# Exercise prompt
Each record must be retyped word for word.

(Dataset records)

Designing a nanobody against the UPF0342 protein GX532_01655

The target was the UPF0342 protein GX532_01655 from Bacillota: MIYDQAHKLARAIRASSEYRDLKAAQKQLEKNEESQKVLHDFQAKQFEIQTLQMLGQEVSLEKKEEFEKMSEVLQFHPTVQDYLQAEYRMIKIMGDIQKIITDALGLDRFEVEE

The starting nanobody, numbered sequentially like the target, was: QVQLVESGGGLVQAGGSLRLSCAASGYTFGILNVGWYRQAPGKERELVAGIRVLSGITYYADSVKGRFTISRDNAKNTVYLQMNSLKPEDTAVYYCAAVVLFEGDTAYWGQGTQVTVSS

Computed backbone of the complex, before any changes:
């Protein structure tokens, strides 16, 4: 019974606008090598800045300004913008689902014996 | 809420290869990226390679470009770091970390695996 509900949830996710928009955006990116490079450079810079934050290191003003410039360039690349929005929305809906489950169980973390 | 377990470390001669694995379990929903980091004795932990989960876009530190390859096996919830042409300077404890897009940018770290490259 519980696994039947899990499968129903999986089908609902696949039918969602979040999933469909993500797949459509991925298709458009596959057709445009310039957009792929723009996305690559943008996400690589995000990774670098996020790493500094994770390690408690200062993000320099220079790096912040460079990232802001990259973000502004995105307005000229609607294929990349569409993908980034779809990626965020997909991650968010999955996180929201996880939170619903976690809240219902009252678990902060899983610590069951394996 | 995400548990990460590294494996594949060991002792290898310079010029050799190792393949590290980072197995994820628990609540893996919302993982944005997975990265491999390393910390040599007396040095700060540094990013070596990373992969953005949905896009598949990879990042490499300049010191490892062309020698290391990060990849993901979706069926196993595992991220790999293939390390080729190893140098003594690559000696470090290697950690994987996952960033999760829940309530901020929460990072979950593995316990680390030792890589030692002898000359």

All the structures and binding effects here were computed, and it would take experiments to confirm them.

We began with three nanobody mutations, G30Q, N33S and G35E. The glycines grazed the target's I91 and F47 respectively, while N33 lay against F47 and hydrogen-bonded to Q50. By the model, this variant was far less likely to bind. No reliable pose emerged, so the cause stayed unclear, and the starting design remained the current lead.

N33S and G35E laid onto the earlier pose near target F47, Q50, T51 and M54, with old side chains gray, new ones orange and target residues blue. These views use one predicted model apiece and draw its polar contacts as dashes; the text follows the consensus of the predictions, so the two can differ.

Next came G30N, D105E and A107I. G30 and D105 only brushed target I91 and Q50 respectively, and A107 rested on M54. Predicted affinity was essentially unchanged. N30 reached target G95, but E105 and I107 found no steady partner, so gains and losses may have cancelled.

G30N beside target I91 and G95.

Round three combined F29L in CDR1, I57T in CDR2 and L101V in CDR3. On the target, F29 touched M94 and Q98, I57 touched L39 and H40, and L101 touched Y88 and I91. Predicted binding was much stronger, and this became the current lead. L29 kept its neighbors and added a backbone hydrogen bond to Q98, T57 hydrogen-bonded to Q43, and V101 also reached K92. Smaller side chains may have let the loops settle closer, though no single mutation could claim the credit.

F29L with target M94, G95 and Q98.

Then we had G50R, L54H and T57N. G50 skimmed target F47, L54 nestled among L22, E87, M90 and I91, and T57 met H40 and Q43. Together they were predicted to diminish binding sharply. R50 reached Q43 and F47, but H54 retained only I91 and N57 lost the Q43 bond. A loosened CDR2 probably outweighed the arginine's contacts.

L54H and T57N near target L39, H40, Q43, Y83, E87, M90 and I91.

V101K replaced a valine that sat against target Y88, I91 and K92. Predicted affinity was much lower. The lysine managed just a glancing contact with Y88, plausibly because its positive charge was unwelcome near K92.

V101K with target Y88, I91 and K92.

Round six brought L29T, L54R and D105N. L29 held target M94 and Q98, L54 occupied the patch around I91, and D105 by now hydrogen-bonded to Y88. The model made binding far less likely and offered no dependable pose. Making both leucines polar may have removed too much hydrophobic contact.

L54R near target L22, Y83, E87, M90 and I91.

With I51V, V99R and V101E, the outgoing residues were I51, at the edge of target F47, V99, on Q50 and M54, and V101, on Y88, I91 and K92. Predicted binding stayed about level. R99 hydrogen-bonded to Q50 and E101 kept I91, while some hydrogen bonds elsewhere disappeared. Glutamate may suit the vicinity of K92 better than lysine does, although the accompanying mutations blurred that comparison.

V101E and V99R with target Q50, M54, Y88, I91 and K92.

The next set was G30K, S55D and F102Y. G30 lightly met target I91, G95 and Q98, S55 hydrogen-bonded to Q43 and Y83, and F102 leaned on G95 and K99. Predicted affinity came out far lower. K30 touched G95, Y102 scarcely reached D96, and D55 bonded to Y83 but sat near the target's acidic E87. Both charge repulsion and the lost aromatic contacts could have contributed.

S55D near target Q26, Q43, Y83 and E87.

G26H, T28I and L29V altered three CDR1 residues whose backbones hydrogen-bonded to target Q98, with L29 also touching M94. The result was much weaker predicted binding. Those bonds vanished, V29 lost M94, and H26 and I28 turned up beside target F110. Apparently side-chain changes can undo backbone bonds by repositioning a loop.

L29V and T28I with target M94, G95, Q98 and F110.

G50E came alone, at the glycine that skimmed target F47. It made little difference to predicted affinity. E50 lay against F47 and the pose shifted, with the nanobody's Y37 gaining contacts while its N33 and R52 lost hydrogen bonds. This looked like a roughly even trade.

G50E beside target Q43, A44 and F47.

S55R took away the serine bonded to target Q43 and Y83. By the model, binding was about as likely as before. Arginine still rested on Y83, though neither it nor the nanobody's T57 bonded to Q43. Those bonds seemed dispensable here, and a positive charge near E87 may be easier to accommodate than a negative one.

# Exercise result
Designing a nanobody against the UPF0342 protein GX532_01655

The target was the UPF0342 protein GX532_01655 from Bacillota: MIYDQAHKLARAIRASSEYRDLKAAQKQLEKNEESQKVLHDFQAKQFEIQTLQMLGQEVSLEKKEEFEKMSEVLQFHPTVQDYLQAEYRMIKIMGDIQKIITDALGLDRFEVEE

The starting nanobody, numbered sequentially like the target, was: QVQLVESGGGLVQAGGSLRLSCAASGYTFGILNVGWYRQAPGKERELVAGIRVLSGITYYADSVKGRFTISRDNAKNTVYLQMNSLKPEDTAVYYCAAVVLFEGDTAYWGQGTQVTVSS

Computed backbone of the complex, before any changes:
């Protein structure tokens, strides 16, 4: 019974606008090598800045300004913008689902014996 | 809420290869990226390679470009770091970390695996 509900949830996710928009955006990116490079450079810079934050290191003003410039360039690349929005929305809906489950169980973390 | 377990470390001669694995379990929903980091004795932990989960876009530190390859096996919830042409300077404890897009940018770290490259 519980696994039947899990499968129903999986089908609902696949039918969602979040999933469909993500797949459509991925298709458009596959057709445009310039957009792929723009996305690559943008996400690589995000990774670098996020790493500094994770390690408690200062993000320099220079790096912040460079990232802001990259973000502004995105307005000229609607294929990349569409993908980034779809990626965020997909991650968010999955996180929201996880939170619903976690809240219902009252678990902060899983610590069951394996 | 995400548990990460590294494996594949060991002792290898310079010029050799190792393949590290980072197995994820628990609540893996919302993982944005997975990265491999390393910390040599007396040095700060540094990013070596990373992969953005949905896009598949990879990042490499300049010191490892062309020698290391990060990849993901979706069926196993595992991220790999293939390390080729190893140098003594690559000696470090290697950690994987996952960033999760829940309530901020929460990072979950593995316990680390030792890589030692002898000359």

All the structures and binding effects here were computed, and it would take experiments to confirm them.

We began with three nanobody mutations, G30Q, N33S and G35E. The glycines grazed the target's I91 and F47 respectively, while N33 lay against F47 and hydrogen-bonded to Q50. By the model, this variant was far less likely to bind. No reliable pose emerged, so the cause stayed unclear, and the starting design remained the current lead.

N33S and G35E laid onto the earlier pose near target F47, Q50, T51 and M54, with old side chains gray, new ones orange and target residues blue. These views use one predicted model apiece and draw its polar contacts as dashes; the text follows the consensus of the predictions, so the two can differ.

Next came G30N, D105E and A107I. G30 and D105 only brushed target I91 and Q50 respectively, and A107 rested on M54. Predicted affinity was essentially unchanged. N30 reached target G95, but E105 and I107 found no steady partner, so gains and losses may have cancelled.

G30N beside target I91 and G95.

Round three combined F29L in CDR1, I57T in CDR2 and L101V in CDR3. On the target, F29 touched M94 and Q98, I57 touched L39 and H40, and L101 touched Y88 and I91. Predicted binding was much stronger, and this became the current lead. L29 kept its neighbors and added a backbone hydrogen bond to Q98, T57 hydrogen-bonded to Q43, and V101 also reached K92. Smaller side chains may have let the loops settle closer, though no single mutation could claim the credit.

F29L with target M94, G95 and Q98.

Then we had G50R, L54H and T57N. G50 skimmed target F47, L54 nestled among L22, E87, M90 and I91, and T57 met H40 and Q43. Together they were predicted to diminish binding sharply. R50 reached Q43 and F47, but H54 retained only I91 and N57 lost the Q43 bond. A loosened CDR2 probably outweighed the arginine's contacts.

L54H and T57N near target L39, H40, Q43, Y83, E87, M90 and I91.

V101K replaced a valine that sat against target Y88, I91 and K92. Predicted affinity was much lower. The lysine managed just a glancing contact with Y88, plausibly because its positive charge was unwelcome near K92.

V101K with target Y88, I91 and K92.

Round six brought L29T, L54R and D105N. L29 held target M94 and Q98, L54 occupied the patch around I91, and D105 by now hydrogen-bonded to Y88. The model made binding far less likely and offered no dependable pose. Making both leucines polar may have removed too much hydrophobic contact.

L54R near target L22, Y83, E87, M90 and I91.

With I51V, V99R and V101E, the outgoing residues were I51, at the edge of target F47, V99, on Q50 and M54, and V101, on Y88, I91 and K92. Predicted binding stayed about level. R99 hydrogen-bonded to Q50 and E101 kept I91, while some hydrogen bonds elsewhere disappeared. Glutamate may suit the vicinity of K92 better than lysine does, although the accompanying mutations blurred that comparison.

V101E and V99R with target Q50, M54, Y88, I91 and K92.

The next set was G30K, S55D and F102Y. G30 lightly met target I91, G95 and Q98, S55 hydrogen-bonded to Q43 and Y83, and F102 leaned on G95 and K99. Predicted affinity came out far lower. K30 touched G95, Y102 scarcely reached D96, and D55 bonded to Y83 but sat near the target's acidic E87. Both charge repulsion and the lost aromatic contacts could have contributed.

S55D near target Q26, Q43, Y83 and E87.

G26H, T28I and L29V altered three CDR1 residues whose backbones hydrogen-bonded to target Q98, with L29 also touching M94. The result was much weaker predicted binding. Those bonds vanished, V29 lost M94, and H26 and I28 turned up beside target F110. Apparently side-chain changes can undo backbone bonds by repositioning a loop.

L29V and T28I with target M94, G95, Q98 and F110.

G50E came alone, at the glycine that skimmed target F47. It made little difference to predicted affinity. E50 lay against F47 and the pose shifted, with the nanobody's Y37 gaining contacts while its N33 and R52 lost hydrogen bonds. This looked like a roughly even trade.

G50E beside target Q43, A44 and F47.

S55R took away the serine bonded to target Q43 and Y83. By the model, binding was about as likely as before. Arginine still rested on Y83, though neither it nor the nanobody's T57 bonded to Q43. Those bonds seemed dispensable here, and a positive charge near E87 may be easier to accommodate than a negative one.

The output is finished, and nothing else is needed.